··· GIVEN DATA ···

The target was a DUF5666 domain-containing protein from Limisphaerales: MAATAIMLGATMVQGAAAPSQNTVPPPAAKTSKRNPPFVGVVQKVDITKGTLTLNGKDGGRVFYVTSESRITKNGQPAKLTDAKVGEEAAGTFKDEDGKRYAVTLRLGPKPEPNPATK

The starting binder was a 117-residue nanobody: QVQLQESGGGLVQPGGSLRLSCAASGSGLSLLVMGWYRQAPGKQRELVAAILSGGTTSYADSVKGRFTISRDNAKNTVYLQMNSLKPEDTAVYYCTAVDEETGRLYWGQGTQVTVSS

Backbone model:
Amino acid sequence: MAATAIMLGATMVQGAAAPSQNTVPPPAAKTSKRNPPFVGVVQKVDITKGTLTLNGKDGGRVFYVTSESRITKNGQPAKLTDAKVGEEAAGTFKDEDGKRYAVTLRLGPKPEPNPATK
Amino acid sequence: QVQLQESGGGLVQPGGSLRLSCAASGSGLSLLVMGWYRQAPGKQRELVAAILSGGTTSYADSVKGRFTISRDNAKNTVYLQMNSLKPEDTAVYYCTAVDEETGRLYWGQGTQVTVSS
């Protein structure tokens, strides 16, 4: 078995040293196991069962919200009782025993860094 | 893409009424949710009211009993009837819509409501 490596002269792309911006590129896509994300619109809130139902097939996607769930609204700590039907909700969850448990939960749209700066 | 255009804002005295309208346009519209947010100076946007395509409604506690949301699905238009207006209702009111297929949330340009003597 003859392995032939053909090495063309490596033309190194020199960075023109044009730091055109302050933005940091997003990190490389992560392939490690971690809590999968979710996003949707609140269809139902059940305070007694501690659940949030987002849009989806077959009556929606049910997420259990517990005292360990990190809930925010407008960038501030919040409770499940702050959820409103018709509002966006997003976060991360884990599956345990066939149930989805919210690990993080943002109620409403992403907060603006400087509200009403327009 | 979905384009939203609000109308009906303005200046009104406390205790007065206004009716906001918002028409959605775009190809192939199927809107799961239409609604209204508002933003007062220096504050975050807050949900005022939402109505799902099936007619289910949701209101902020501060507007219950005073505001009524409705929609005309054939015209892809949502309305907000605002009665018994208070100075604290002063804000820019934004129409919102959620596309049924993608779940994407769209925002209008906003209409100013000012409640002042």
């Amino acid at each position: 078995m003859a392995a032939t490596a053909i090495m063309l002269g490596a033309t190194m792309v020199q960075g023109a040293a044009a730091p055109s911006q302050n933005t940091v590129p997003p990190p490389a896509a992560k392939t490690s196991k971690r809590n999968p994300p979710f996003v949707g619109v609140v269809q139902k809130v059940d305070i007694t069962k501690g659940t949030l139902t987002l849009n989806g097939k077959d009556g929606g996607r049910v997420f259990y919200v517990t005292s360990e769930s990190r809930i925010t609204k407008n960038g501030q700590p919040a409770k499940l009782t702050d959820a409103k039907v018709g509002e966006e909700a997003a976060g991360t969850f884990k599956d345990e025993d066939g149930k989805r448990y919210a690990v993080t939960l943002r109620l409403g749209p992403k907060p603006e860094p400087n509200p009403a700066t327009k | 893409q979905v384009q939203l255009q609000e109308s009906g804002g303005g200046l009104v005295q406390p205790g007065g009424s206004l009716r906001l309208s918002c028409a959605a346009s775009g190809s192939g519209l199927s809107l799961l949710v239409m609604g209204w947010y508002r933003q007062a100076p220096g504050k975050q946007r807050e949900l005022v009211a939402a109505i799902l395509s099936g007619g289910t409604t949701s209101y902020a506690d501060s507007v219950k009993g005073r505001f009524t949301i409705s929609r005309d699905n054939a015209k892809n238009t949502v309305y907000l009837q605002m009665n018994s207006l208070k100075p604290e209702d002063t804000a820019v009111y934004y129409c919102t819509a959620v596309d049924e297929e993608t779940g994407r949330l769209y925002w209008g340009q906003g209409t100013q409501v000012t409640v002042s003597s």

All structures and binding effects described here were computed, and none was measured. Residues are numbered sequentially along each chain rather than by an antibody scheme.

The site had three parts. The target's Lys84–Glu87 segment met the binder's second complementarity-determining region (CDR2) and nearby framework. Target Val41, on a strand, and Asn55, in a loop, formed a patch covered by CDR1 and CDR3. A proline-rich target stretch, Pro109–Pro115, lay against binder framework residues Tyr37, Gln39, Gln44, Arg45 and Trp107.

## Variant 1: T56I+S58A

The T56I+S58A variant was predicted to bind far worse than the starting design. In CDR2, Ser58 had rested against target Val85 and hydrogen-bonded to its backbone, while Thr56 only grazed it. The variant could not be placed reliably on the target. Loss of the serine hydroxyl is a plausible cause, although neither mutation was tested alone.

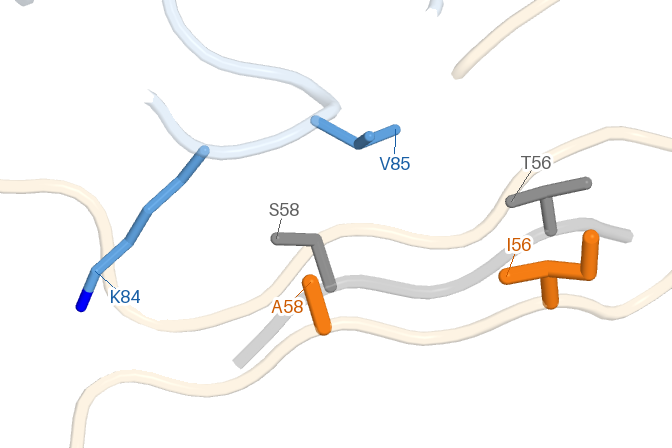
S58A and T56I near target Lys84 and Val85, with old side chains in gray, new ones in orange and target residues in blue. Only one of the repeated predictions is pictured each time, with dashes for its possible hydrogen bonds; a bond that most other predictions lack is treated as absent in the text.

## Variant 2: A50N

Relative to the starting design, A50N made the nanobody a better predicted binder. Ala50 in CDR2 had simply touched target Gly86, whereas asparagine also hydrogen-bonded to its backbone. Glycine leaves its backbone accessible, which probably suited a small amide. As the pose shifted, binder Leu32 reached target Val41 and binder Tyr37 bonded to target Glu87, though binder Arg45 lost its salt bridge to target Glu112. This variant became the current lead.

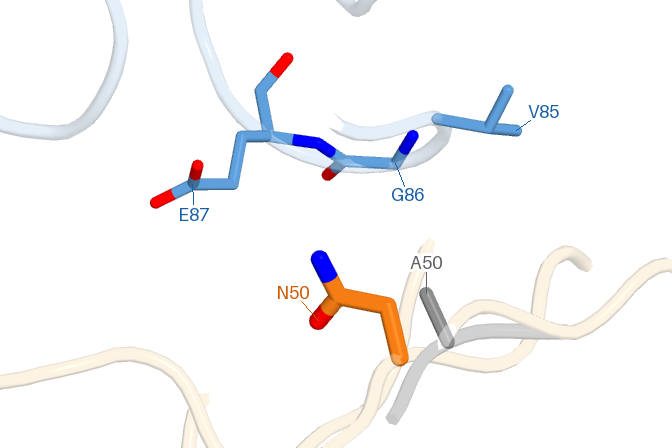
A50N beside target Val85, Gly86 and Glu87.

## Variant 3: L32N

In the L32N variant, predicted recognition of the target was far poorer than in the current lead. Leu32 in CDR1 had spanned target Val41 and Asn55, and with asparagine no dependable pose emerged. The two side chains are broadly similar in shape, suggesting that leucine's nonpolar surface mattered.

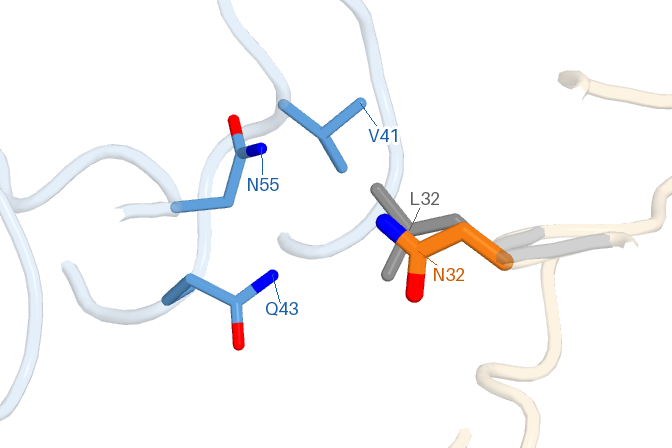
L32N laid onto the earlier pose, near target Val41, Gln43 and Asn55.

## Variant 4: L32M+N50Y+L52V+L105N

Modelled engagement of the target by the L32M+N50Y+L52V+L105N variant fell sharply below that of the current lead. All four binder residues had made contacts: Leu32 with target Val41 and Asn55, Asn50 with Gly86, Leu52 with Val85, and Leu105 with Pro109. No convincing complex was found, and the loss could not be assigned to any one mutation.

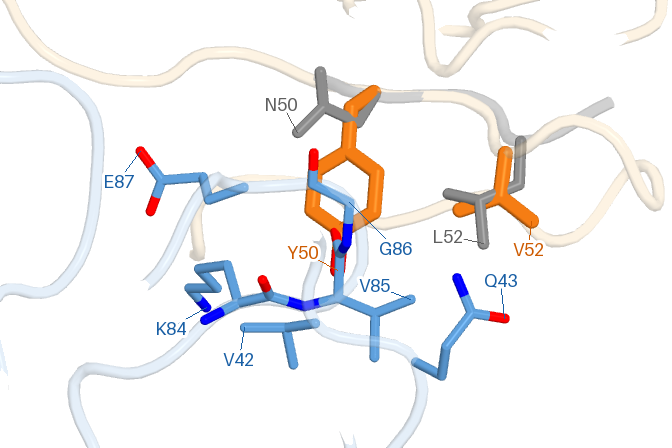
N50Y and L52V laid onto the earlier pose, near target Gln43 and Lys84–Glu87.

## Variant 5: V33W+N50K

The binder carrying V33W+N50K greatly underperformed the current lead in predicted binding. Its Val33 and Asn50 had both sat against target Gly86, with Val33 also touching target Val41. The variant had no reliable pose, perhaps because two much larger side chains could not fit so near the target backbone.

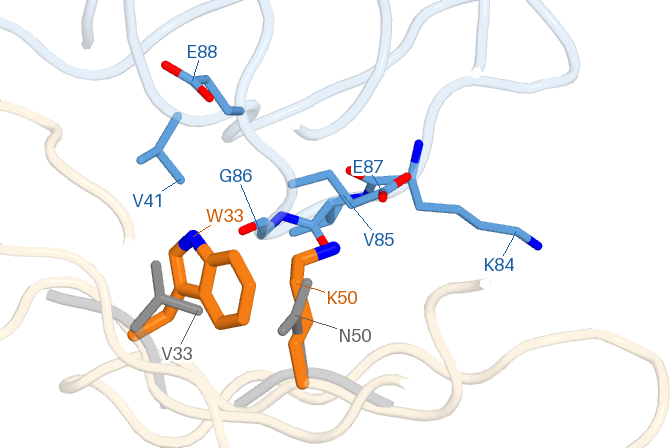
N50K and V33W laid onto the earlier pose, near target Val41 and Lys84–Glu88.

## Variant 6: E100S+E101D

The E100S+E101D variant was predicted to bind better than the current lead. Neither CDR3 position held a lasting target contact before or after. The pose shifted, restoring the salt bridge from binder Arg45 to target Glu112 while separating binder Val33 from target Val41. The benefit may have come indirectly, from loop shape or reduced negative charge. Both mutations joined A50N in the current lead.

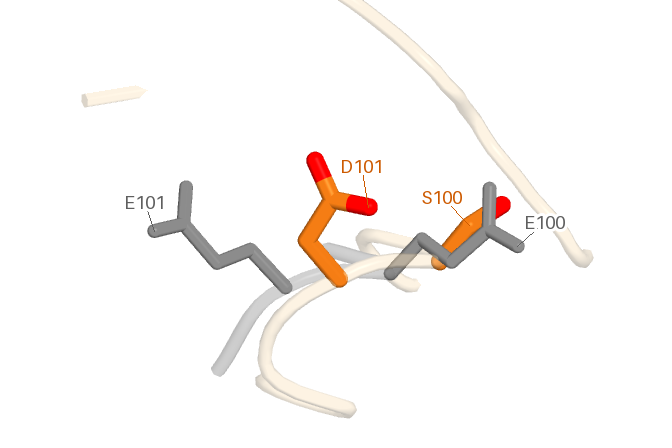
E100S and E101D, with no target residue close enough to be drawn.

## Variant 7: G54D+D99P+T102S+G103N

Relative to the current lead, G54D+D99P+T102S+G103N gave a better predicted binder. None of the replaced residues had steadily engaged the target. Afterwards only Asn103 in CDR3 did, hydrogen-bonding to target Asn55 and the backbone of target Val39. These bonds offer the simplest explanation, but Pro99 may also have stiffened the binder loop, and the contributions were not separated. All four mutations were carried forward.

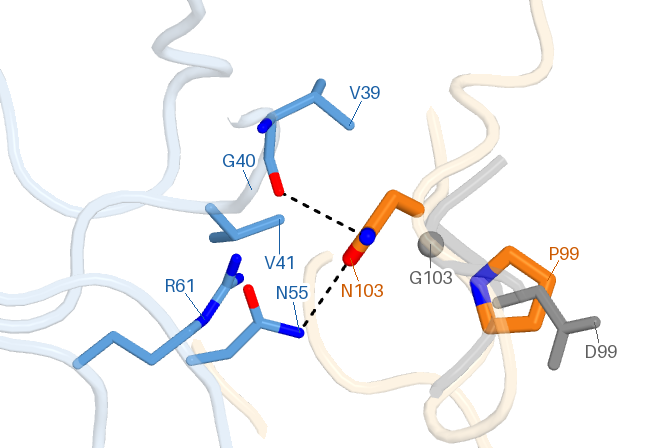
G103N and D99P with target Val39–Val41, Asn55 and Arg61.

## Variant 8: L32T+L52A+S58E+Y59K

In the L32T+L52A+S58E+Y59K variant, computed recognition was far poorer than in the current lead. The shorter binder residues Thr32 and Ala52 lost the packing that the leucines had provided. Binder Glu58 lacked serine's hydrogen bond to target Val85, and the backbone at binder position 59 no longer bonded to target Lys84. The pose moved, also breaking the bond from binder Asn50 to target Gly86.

···

Every line from the one containing "## Variant 7: G54D+D99P+T102S+G103N" through the last line of the data, both included, is to be repeated exactly; the pictures are to be left out.

◆ WORKED SOLUTION:
## Variant 7: G54D+D99P+T102S+G103N

Relative to the current lead, G54D+D99P+T102S+G103N gave a better predicted binder. None of the replaced residues had steadily engaged the target. Afterwards only Asn103 in CDR3 did, hydrogen-bonding to target Asn55 and the backbone of target Val39. These bonds offer the simplest explanation, but Pro99 may also have stiffened the binder loop, and the contributions were not separated. All four mutations were carried forward.

G103N and D99P with target Val39–Val41, Asn55 and Arg61.

## Variant 8: L32T+L52A+S58E+Y59K

In the L32T+L52A+S58E+Y59K variant, computed recognition was far poorer than in the current lead. The shorter binder residues Thr32 and Ala52 lost the packing that the leucines had provided. Binder Glu58 lacked serine's hydrogen bond to target Val85, and the backbone at binder position 59 no longer bonded to target Lys84. The pose moved, also breaking the bond from binder Asn50 to target Gly86.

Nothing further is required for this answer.